— WHAT THIS TASK INVOLVES —
Retype the records that come next, word for word.

[[ PROVIDED DATA, beginning ]]

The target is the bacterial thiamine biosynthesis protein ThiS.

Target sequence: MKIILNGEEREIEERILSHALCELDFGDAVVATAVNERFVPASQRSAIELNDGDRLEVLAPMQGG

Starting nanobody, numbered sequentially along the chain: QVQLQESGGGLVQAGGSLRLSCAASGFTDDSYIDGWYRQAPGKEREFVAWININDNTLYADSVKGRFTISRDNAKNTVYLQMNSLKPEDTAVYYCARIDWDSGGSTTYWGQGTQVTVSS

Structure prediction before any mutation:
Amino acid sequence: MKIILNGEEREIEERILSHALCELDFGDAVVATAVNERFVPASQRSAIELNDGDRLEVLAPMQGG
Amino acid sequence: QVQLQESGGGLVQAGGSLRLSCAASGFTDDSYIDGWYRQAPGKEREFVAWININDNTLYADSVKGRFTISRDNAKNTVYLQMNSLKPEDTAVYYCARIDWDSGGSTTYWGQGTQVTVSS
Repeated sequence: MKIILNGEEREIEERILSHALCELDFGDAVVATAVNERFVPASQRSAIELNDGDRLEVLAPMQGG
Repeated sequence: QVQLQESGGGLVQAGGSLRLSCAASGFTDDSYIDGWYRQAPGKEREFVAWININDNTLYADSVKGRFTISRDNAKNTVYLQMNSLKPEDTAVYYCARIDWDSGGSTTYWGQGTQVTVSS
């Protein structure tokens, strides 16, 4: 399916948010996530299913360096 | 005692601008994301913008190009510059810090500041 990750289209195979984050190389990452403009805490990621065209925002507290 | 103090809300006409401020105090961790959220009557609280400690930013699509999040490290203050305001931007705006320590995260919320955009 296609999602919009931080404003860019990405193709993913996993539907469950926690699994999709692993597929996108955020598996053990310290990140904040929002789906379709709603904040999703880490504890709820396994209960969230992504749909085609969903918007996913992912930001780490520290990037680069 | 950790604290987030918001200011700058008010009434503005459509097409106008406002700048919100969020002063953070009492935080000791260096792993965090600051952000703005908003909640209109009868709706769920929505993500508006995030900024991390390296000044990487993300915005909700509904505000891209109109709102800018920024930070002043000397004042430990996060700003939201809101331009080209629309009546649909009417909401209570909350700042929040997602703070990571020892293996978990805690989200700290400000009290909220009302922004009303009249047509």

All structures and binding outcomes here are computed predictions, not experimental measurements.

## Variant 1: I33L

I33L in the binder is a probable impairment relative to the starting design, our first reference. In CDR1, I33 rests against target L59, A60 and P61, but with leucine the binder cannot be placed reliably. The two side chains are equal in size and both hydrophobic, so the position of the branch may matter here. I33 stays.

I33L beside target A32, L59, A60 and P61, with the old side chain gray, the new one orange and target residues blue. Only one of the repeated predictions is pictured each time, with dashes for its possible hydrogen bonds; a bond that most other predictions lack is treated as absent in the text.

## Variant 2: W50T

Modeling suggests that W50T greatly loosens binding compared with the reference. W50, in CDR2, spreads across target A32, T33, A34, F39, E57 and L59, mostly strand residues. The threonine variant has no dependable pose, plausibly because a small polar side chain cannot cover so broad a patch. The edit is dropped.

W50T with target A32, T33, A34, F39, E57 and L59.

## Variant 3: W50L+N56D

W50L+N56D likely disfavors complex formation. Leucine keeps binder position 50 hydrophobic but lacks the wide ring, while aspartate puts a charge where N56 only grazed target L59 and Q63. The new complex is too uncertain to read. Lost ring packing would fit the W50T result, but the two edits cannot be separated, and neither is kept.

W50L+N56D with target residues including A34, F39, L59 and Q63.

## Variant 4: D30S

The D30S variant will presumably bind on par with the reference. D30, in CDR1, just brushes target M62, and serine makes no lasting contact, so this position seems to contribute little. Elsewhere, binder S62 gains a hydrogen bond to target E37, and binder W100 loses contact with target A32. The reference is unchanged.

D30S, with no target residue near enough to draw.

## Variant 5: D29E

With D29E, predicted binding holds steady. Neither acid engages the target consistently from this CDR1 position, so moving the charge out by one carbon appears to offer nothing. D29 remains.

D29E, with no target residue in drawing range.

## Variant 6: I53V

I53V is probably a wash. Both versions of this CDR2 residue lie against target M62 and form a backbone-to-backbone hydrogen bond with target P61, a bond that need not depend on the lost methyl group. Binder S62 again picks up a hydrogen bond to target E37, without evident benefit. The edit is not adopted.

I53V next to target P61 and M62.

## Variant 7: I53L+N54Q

[[ PROVIDED DATA, end ]]

— PROBLEM SOLUTION —
The target is the bacterial thiamine biosynthesis protein ThiS.

Target sequence: MKIILNGEEREIEERILSHALCELDFGDAVVATAVNERFVPASQRSAIELNDGDRLEVLAPMQGG

Starting nanobody, numbered sequentially along the chain: QVQLQESGGGLVQAGGSLRLSCAASGFTDDSYIDGWYRQAPGKEREFVAWININDNTLYADSVKGRFTISRDNAKNTVYLQMNSLKPEDTAVYYCARIDWDSGGSTTYWGQGTQVTVSS

Structure prediction before any mutation:
Amino acid sequence: MKIILNGEEREIEERILSHALCELDFGDAVVATAVNERFVPASQRSAIELNDGDRLEVLAPMQGG
Amino acid sequence: QVQLQESGGGLVQAGGSLRLSCAASGFTDDSYIDGWYRQAPGKEREFVAWININDNTLYADSVKGRFTISRDNAKNTVYLQMNSLKPEDTAVYYCARIDWDSGGSTTYWGQGTQVTVSS
Repeated sequence: MKIILNGEEREIEERILSHALCELDFGDAVVATAVNERFVPASQRSAIELNDGDRLEVLAPMQGG
Repeated sequence: QVQLQESGGGLVQAGGSLRLSCAASGFTDDSYIDGWYRQAPGKEREFVAWININDNTLYADSVKGRFTISRDNAKNTVYLQMNSLKPEDTAVYYCARIDWDSGGSTTYWGQGTQVTVSS
């Protein structure tokens, strides 16, 4: 399916948010996530299913360096 | 005692601008994301913008190009510059810090500041 990750289209195979984050190389990452403009805490990621065209925002507290 | 103090809300006409401020105090961790959220009557609280400690930013699509999040490290203050305001931007705006320590995260919320955009 296609999602919009931080404003860019990405193709993913996993539907469950926690699994999709692993597929996108955020598996053990310290990140904040929002789906379709709603904040999703880490504890709820396994209960969230992504749909085609969903918007996913992912930001780490520290990037680069 | 950790604290987030918001200011700058008010009434503005459509097409106008406002700048919100969020002063953070009492935080000791260096792993965090600051952000703005908003909640209109009868709706769920929505993500508006995030900024991390390296000044990487993300915005909700509904505000891209109109709102800018920024930070002043000397004042430990996060700003939201809101331009080209629309009546649909009417909401209570909350700042929040997602703070990571020892293996978990805690989200700290400000009290909220009302922004009303009249047509």

All structures and binding outcomes here are computed predictions, not experimental measurements.

## Variant 1: I33L

I33L in the binder is a probable impairment relative to the starting design, our first reference. In CDR1, I33 rests against target L59, A60 and P61, but with leucine the binder cannot be placed reliably. The two side chains are equal in size and both hydrophobic, so the position of the branch may matter here. I33 stays.

I33L beside target A32, L59, A60 and P61, with the old side chain gray, the new one orange and target residues blue. Only one of the repeated predictions is pictured each time, with dashes for its possible hydrogen bonds; a bond that most other predictions lack is treated as absent in the text.

## Variant 2: W50T

Modeling suggests that W50T greatly loosens binding compared with the reference. W50, in CDR2, spreads across target A32, T33, A34, F39, E57 and L59, mostly strand residues. The threonine variant has no dependable pose, plausibly because a small polar side chain cannot cover so broad a patch. The edit is dropped.

W50T with target A32, T33, A34, F39, E57 and L59.

## Variant 3: W50L+N56D

W50L+N56D likely disfavors complex formation. Leucine keeps binder position 50 hydrophobic but lacks the wide ring, while aspartate puts a charge where N56 only grazed target L59 and Q63. The new complex is too uncertain to read. Lost ring packing would fit the W50T result, but the two edits cannot be separated, and neither is kept.

W50L+N56D with target residues including A34, F39, L59 and Q63.

## Variant 4: D30S

The D30S variant will presumably bind on par with the reference. D30, in CDR1, just brushes target M62, and serine makes no lasting contact, so this position seems to contribute little. Elsewhere, binder S62 gains a hydrogen bond to target E37, and binder W100 loses contact with target A32. The reference is unchanged.

D30S, with no target residue near enough to draw.

## Variant 5: D29E

With D29E, predicted binding holds steady. Neither acid engages the target consistently from this CDR1 position, so moving the charge out by one carbon appears to offer nothing. D29 remains.

D29E, with no target residue in drawing range.

## Variant 6: I53V

I53V is probably a wash. Both versions of this CDR2 residue lie against target M62 and form a backbone-to-backbone hydrogen bond with target P61, a bond that need not depend on the lost methyl group. Binder S62 again picks up a hydrogen bond to target E37, without evident benefit. The edit is not adopted.

I53V next to target P61 and M62.

## Variant 7: I53L+N54Q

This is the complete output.